Aim of the task:
Retype each record below word for word. Leave the pictures out.

Source records:
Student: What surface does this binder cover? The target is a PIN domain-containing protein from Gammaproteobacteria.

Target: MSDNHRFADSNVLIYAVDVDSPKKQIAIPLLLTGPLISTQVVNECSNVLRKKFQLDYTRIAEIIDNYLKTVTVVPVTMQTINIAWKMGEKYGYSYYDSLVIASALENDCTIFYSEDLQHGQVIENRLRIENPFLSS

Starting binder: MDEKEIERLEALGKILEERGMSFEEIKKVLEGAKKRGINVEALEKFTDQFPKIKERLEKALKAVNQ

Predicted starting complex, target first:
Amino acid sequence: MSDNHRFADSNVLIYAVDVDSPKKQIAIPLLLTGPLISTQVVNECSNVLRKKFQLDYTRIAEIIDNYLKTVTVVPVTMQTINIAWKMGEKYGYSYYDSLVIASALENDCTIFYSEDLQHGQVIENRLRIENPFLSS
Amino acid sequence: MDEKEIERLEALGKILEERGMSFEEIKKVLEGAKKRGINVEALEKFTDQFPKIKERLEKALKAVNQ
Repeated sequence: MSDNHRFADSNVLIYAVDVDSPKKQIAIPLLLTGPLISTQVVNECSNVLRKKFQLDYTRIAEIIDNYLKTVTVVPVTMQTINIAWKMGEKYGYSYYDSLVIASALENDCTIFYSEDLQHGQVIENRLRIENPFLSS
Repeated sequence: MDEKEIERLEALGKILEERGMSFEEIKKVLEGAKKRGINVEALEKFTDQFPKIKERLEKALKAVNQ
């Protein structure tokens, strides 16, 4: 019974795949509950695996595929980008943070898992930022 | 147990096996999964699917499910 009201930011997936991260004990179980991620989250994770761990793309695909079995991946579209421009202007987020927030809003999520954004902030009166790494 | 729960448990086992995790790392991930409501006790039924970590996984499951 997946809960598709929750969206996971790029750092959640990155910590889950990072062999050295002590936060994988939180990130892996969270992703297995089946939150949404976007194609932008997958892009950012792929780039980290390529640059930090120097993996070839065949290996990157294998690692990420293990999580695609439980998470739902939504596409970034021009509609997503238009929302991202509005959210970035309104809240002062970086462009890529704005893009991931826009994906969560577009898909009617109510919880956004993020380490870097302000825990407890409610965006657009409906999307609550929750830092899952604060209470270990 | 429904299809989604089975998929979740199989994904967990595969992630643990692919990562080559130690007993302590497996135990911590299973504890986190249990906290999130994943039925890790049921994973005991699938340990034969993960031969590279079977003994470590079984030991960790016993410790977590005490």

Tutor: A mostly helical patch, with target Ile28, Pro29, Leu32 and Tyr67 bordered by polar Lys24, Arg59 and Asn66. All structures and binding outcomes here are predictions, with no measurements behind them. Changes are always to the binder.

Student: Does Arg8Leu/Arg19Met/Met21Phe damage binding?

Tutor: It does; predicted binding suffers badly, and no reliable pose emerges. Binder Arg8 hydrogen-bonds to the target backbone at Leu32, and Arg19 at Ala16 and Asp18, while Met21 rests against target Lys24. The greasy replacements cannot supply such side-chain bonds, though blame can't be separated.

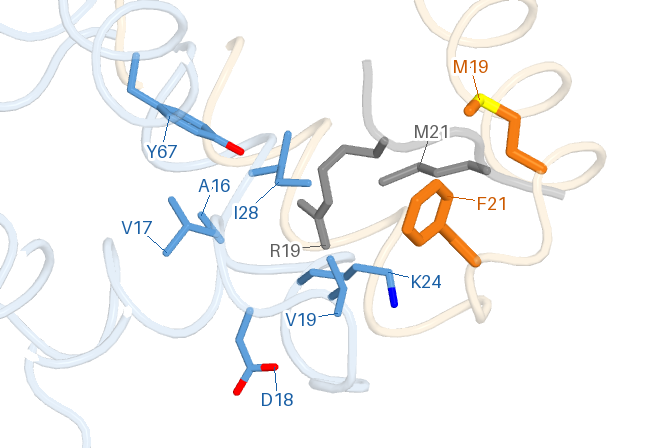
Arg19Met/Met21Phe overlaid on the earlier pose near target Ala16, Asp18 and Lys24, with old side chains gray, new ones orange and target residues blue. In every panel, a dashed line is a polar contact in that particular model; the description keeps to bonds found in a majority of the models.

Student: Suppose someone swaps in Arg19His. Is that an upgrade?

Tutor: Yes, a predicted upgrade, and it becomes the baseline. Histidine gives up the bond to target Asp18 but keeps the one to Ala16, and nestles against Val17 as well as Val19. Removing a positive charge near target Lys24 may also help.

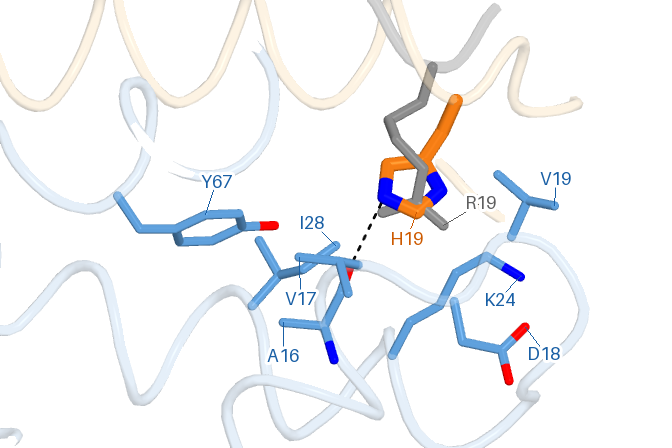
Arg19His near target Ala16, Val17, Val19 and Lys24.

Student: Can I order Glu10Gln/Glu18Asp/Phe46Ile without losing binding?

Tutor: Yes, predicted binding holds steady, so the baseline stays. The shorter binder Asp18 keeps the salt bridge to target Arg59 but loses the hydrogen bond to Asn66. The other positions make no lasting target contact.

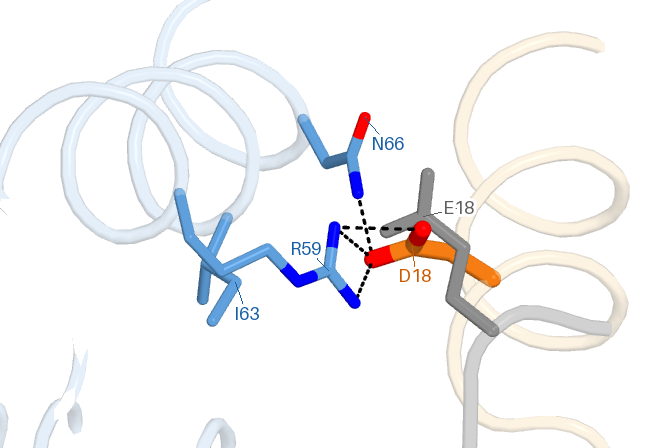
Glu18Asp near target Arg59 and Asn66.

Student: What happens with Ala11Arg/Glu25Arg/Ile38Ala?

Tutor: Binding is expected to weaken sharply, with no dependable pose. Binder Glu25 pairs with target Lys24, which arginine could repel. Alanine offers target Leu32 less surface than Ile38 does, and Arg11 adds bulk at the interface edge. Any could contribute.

Result for this exercise:
Student: What surface does this binder cover? The target is a PIN domain-containing protein from Gammaproteobacteria.

Target: MSDNHRFADSNVLIYAVDVDSPKKQIAIPLLLTGPLISTQVVNECSNVLRKKFQLDYTRIAEIIDNYLKTVTVVPVTMQTINIAWKMGEKYGYSYYDSLVIASALENDCTIFYSEDLQHGQVIENRLRIENPFLSS

Starting binder: MDEKEIERLEALGKILEERGMSFEEIKKVLEGAKKRGINVEALEKFTDQFPKIKERLEKALKAVNQ

Predicted starting complex, target first:
Amino acid sequence: MSDNHRFADSNVLIYAVDVDSPKKQIAIPLLLTGPLISTQVVNECSNVLRKKFQLDYTRIAEIIDNYLKTVTVVPVTMQTINIAWKMGEKYGYSYYDSLVIASALENDCTIFYSEDLQHGQVIENRLRIENPFLSS
Amino acid sequence: MDEKEIERLEALGKILEERGMSFEEIKKVLEGAKKRGINVEALEKFTDQFPKIKERLEKALKAVNQ
Repeated sequence: MSDNHRFADSNVLIYAVDVDSPKKQIAIPLLLTGPLISTQVVNECSNVLRKKFQLDYTRIAEIIDNYLKTVTVVPVTMQTINIAWKMGEKYGYSYYDSLVIASALENDCTIFYSEDLQHGQVIENRLRIENPFLSS
Repeated sequence: MDEKEIERLEALGKILEERGMSFEEIKKVLEGAKKRGINVEALEKFTDQFPKIKERLEKALKAVNQ
């Protein structure tokens, strides 16, 4: 019974795949509950695996595929980008943070898992930022 | 147990096996999964699917499910 009201930011997936991260004990179980991620989250994770761990793309695909079995991946579209421009202007987020927030809003999520954004902030009166790494 | 729960448990086992995790790392991930409501006790039924970590996984499951 997946809960598709929750969206996971790029750092959640990155910590889950990072062999050295002590936060994988939180990130892996969270992703297995089946939150949404976007194609932008997958892009950012792929780039980290390529640059930090120097993996070839065949290996990157294998690692990420293990999580695609439980998470739902939504596409970034021009509609997503238009929302991202509005959210970035309104809240002062970086462009890529704005893009991931826009994906969560577009898909009617109510919880956004993020380490870097302000825990407890409610965006657009409906999307609550929750830092899952604060209470270990 | 429904299809989604089975998929979740199989994904967990595969992630643990692919990562080559130690007993302590497996135990911590299973504890986190249990906290999130994943039925890790049921994973005991699938340990034969993960031969590279079977003994470590079984030991960790016993410790977590005490």

Tutor: A mostly helical patch, with target Ile28, Pro29, Leu32 and Tyr67 bordered by polar Lys24, Arg59 and Asn66. All structures and binding outcomes here are predictions, with no measurements behind them. Changes are always to the binder.

Student: Does Arg8Leu/Arg19Met/Met21Phe damage binding?

Tutor: It does; predicted binding suffers badly, and no reliable pose emerges. Binder Arg8 hydrogen-bonds to the target backbone at Leu32, and Arg19 at Ala16 and Asp18, while Met21 rests against target Lys24. The greasy replacements cannot supply such side-chain bonds, though blame can't be separated.

Arg19Met/Met21Phe overlaid on the earlier pose near target Ala16, Asp18 and Lys24, with old side chains gray, new ones orange and target residues blue. In every panel, a dashed line is a polar contact in that particular model; the description keeps to bonds found in a majority of the models.

Student: Suppose someone swaps in Arg19His. Is that an upgrade?

Tutor: Yes, a predicted upgrade, and it becomes the baseline. Histidine gives up the bond to target Asp18 but keeps the one to Ala16, and nestles against Val17 as well as Val19. Removing a positive charge near target Lys24 may also help.

Arg19His near target Ala16, Val17, Val19 and Lys24.

Student: Can I order Glu10Gln/Glu18Asp/Phe46Ile without losing binding?

Tutor: Yes, predicted binding holds steady, so the baseline stays. The shorter binder Asp18 keeps the salt bridge to target Arg59 but loses the hydrogen bond to Asn66. The other positions make no lasting target contact.

Glu18Asp near target Arg59 and Asn66.

Student: What happens with Ala11Arg/Glu25Arg/Ile38Ala?

Tutor: Binding is expected to weaken sharply, with no dependable pose. Binder Glu25 pairs with target Lys24, which arginine could repel. Alanine offers target Leu32 less surface than Ile38 does, and Arg11 adds bulk at the interface edge. Any could contribute.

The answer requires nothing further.